Instructions to follow: Find the lines below in which the string "binding" occurs. Copy each one.

(The data Opens)

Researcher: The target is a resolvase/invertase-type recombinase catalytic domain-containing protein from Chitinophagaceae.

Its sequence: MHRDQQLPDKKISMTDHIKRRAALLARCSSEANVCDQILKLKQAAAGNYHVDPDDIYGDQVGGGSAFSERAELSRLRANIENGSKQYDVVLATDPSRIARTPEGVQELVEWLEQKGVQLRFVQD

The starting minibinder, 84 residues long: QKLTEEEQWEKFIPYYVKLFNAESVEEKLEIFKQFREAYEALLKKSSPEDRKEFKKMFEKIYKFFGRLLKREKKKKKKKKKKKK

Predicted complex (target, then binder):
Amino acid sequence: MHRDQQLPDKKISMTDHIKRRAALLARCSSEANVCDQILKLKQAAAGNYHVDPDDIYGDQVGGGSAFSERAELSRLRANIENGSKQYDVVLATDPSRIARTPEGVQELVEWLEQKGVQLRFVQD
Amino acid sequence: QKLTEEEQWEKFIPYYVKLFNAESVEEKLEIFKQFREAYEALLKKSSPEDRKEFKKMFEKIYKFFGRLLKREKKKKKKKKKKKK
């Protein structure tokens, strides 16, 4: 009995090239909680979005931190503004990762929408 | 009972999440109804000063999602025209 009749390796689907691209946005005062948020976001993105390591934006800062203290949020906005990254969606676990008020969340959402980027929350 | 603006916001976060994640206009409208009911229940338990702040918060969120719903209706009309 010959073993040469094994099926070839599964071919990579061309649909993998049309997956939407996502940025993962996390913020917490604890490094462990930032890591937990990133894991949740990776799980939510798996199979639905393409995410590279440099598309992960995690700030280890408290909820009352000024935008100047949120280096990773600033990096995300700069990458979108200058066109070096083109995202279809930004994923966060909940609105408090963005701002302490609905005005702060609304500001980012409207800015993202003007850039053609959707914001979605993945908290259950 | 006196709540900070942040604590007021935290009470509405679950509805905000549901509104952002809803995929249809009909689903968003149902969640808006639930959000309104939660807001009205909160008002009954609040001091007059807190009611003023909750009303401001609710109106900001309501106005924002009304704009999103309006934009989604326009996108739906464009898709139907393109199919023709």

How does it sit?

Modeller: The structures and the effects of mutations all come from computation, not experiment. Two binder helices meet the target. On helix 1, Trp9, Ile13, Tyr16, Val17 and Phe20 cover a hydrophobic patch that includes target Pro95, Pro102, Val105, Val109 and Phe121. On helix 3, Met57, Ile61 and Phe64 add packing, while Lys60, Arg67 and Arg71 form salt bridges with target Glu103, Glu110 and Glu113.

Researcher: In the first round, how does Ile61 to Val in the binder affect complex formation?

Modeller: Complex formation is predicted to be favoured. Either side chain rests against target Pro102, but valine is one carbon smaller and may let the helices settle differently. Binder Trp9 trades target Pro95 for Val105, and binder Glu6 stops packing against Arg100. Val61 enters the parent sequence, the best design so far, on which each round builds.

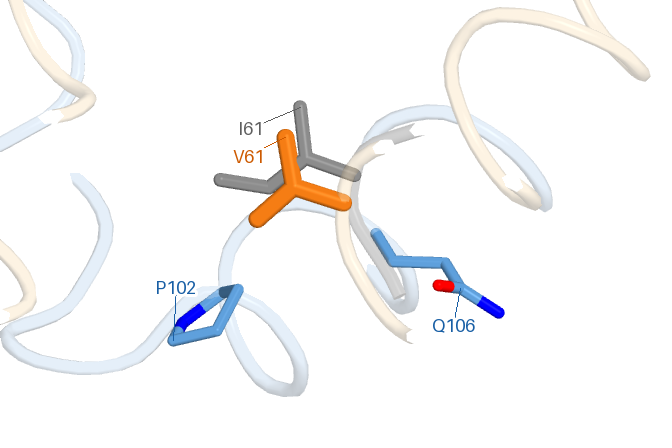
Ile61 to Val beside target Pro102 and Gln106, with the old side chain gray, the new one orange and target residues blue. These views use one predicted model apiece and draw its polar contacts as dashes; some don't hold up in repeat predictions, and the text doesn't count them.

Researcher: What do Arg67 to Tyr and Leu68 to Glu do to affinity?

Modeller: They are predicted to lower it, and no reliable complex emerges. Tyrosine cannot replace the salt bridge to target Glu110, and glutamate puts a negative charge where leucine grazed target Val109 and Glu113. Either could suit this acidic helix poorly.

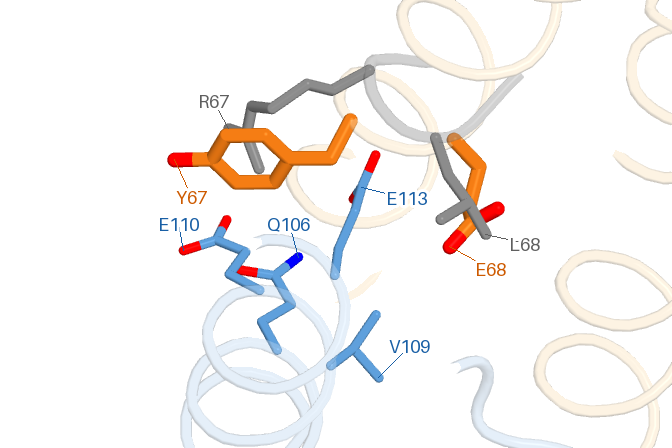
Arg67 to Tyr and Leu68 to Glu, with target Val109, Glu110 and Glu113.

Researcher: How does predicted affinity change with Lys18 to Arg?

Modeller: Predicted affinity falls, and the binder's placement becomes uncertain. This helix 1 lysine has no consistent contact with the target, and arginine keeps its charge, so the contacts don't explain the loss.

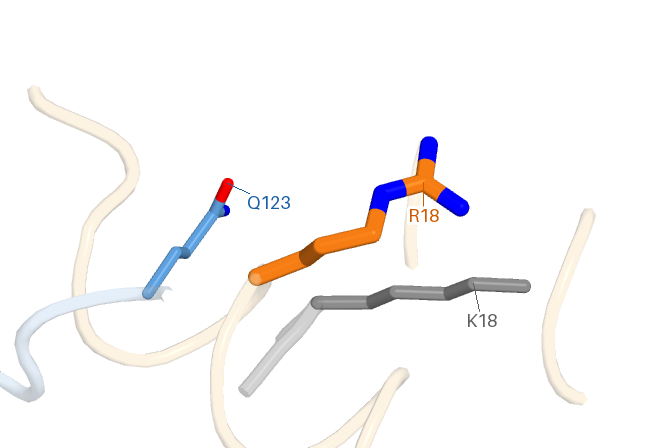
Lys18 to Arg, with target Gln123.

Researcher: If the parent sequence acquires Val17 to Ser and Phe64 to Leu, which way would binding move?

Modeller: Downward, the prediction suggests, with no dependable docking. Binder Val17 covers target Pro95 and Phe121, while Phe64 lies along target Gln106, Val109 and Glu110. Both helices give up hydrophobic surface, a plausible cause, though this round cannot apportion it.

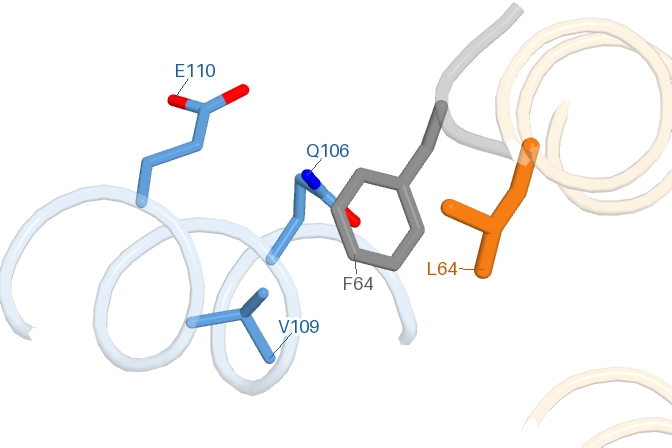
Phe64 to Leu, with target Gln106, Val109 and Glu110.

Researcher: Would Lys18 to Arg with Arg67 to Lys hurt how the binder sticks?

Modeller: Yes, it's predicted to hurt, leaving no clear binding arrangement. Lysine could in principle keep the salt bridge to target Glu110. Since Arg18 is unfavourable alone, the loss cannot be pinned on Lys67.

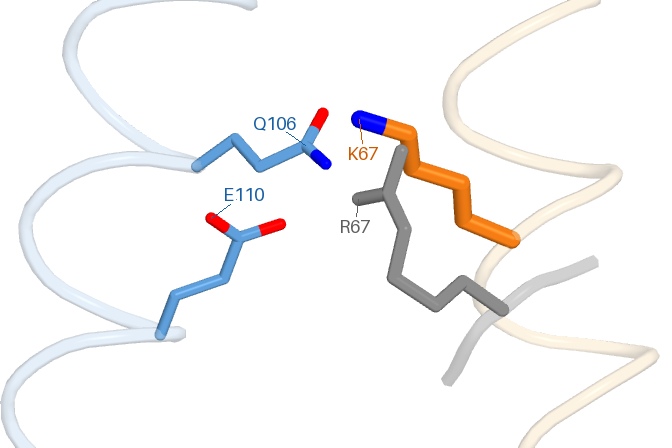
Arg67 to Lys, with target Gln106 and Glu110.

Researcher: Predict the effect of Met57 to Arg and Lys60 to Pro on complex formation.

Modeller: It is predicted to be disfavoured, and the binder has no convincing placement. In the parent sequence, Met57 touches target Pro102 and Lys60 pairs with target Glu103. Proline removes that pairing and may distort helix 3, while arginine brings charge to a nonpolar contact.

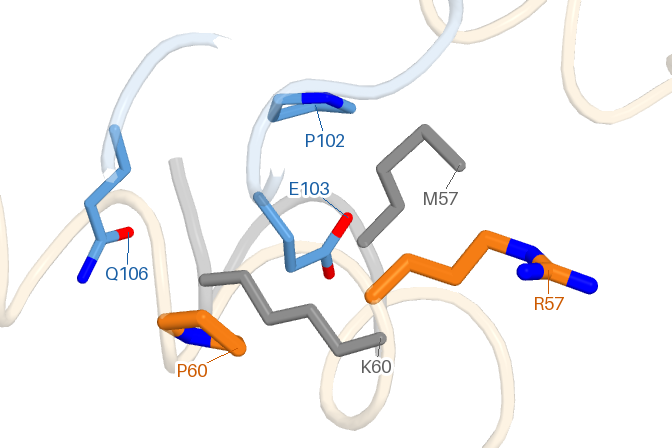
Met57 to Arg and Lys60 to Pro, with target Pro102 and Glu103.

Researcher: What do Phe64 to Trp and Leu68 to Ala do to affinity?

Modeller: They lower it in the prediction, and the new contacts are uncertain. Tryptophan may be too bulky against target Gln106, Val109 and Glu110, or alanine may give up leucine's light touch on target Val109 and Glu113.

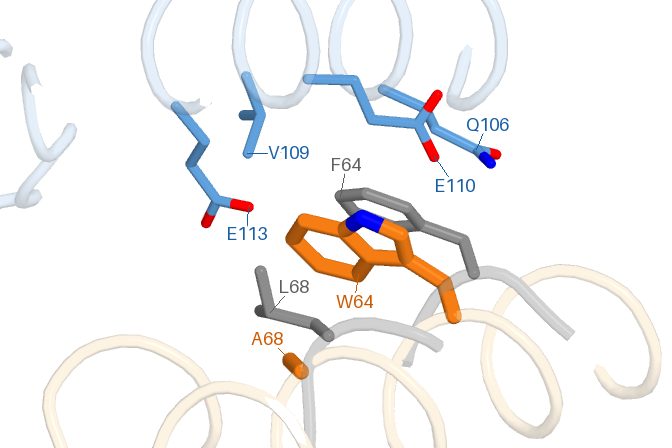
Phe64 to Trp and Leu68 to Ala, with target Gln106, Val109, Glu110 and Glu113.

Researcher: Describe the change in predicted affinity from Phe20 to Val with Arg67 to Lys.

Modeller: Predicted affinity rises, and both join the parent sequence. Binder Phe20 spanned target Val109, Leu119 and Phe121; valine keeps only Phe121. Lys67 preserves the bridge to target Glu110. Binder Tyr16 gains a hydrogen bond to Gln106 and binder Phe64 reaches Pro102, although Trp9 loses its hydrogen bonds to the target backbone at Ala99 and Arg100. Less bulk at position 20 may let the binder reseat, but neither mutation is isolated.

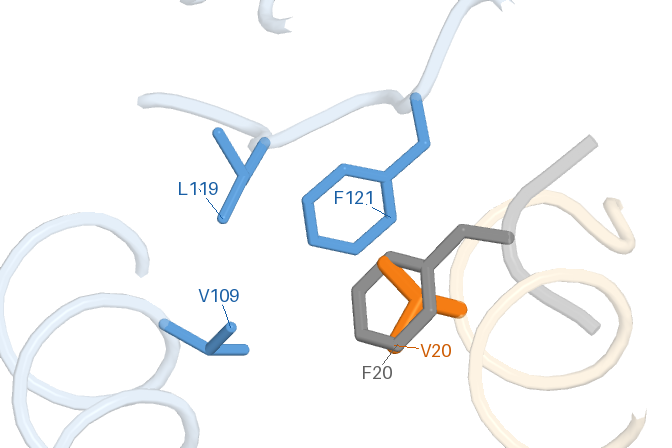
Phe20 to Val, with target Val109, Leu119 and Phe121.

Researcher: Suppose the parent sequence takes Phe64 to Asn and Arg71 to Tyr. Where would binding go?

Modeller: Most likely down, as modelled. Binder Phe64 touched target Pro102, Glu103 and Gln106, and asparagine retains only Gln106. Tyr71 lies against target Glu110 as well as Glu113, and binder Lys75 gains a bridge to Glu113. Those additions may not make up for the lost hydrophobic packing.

(The data Closes)

Solution to the exercise:
Researcher: If the parent sequence acquires Val17 to Ser and Phe64 to Leu, which way would binding move?
Modeller: Yes, it's predicted to hurt, leaving no clear binding arrangement. Lysine could in principle keep the salt bridge to target Glu110. Since Arg18 is unfavourable alone, the loss cannot be pinned on Lys67.
Researcher: Suppose the parent sequence takes Phe64 to Asn and Arg71 to Tyr. Where would binding go?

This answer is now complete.